Strategically speaking, the world economic downturn has had a great impact on the navy's defense and deterrence strategies, where continuous enhancement of naval capabilities and force readiness is essential. To address its shortcomings, the navy needs to rely more heavily on military cooperation with its allies. This strategy is defensive by nature in which a problem can be soon resolved at the negotiating table before it turns into a conflict. Should it result in armed confrontation, it would be brought under control in an expeditious manner. However, such measures must be based on mutual benefits, and respected with honor and prestige by the international community.

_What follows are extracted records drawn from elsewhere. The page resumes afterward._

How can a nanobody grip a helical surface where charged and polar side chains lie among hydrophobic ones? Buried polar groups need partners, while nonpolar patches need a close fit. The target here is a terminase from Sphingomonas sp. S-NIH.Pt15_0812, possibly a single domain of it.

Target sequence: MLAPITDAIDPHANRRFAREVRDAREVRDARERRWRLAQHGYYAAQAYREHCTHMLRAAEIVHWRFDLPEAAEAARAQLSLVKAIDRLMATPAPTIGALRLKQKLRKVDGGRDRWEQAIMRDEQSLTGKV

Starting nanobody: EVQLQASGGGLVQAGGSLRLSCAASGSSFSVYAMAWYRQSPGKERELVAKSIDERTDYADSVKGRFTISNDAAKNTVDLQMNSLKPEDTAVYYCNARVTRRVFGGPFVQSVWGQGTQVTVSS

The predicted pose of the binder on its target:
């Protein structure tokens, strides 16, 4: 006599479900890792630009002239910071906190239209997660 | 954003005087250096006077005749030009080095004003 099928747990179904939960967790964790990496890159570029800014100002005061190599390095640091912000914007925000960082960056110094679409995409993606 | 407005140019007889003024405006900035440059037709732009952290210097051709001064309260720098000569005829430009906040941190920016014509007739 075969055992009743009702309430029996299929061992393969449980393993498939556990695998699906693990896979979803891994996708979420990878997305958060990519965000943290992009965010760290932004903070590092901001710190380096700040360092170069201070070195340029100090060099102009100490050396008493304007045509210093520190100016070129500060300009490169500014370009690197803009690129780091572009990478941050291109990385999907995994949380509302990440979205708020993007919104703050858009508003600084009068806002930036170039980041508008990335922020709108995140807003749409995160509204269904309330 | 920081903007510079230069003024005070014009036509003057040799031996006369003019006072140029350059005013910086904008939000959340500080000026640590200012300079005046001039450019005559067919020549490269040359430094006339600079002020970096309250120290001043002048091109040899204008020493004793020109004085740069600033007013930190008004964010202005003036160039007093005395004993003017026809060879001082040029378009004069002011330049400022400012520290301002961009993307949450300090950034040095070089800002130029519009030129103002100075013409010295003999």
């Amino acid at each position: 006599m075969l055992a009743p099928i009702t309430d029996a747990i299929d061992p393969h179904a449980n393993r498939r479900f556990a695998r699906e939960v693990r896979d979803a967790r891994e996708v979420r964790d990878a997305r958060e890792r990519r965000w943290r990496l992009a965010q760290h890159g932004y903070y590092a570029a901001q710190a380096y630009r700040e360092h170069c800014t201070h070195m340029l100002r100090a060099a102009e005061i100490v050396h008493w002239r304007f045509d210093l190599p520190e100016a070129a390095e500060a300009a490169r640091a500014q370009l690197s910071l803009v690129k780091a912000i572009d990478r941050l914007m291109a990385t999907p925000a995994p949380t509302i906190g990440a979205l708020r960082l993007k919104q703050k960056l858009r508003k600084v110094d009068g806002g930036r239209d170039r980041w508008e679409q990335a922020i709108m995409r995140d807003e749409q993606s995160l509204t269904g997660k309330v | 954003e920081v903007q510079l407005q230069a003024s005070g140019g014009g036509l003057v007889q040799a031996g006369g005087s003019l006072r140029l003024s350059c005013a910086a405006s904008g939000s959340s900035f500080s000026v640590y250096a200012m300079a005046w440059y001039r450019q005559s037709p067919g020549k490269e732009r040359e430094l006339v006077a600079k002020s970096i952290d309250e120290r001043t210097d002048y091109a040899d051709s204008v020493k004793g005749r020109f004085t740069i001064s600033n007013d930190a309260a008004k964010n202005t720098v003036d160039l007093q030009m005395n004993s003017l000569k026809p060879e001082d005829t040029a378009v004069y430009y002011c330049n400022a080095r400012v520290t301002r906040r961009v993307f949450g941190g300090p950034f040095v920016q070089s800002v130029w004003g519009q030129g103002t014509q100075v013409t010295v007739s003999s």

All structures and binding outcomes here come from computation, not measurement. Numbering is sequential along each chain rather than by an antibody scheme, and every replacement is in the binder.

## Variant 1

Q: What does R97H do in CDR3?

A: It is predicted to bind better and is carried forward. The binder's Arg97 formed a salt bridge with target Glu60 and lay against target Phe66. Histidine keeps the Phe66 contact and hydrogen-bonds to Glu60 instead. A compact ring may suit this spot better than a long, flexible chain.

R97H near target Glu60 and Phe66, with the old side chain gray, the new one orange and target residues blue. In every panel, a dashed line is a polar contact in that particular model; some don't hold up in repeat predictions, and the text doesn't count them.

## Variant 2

As far as daily operations are concerned, the world economic recession has greatly affected the number of ships and aircraft we are able to deploy in maritime patrol and aerial reconnaissance within our operational areas. The navy must seek cooperation on various related fields from the general public and other concerned agencies and units, both at home and abroad, to help keep up its performance as effectively as possible within its limited budget. For instance, we rely on fishermen to patrol their fishing grounds and then share intelligence and information with neighboring countries involved in the Malacca Strait joint patrol.
With regard to the force structure, the navy needs to delay many of its planned equipment procurement programs as outlined in the Royal Thai Navy Enhancement and Development Plan. The navy is now becoming more self-reliant in research and development, such as with the indigenous construction of patrol craft 991 to 994 and offshore patrol vessels. In addition, specifications for new equipment, while directed toward current mission accomplishment and mutual international cooperation, must include multifunction and future upgrade capabilities.
The Royal Thai Navy must review its roles and strategies as an operational guide for efficient implementation of its resources while operating on a shoestring budget. Maintenance of a properly sized, tailored, and efficient force structure, both at regional and national levels, is essential to achieving and sustaining effective maritime security now and in the future.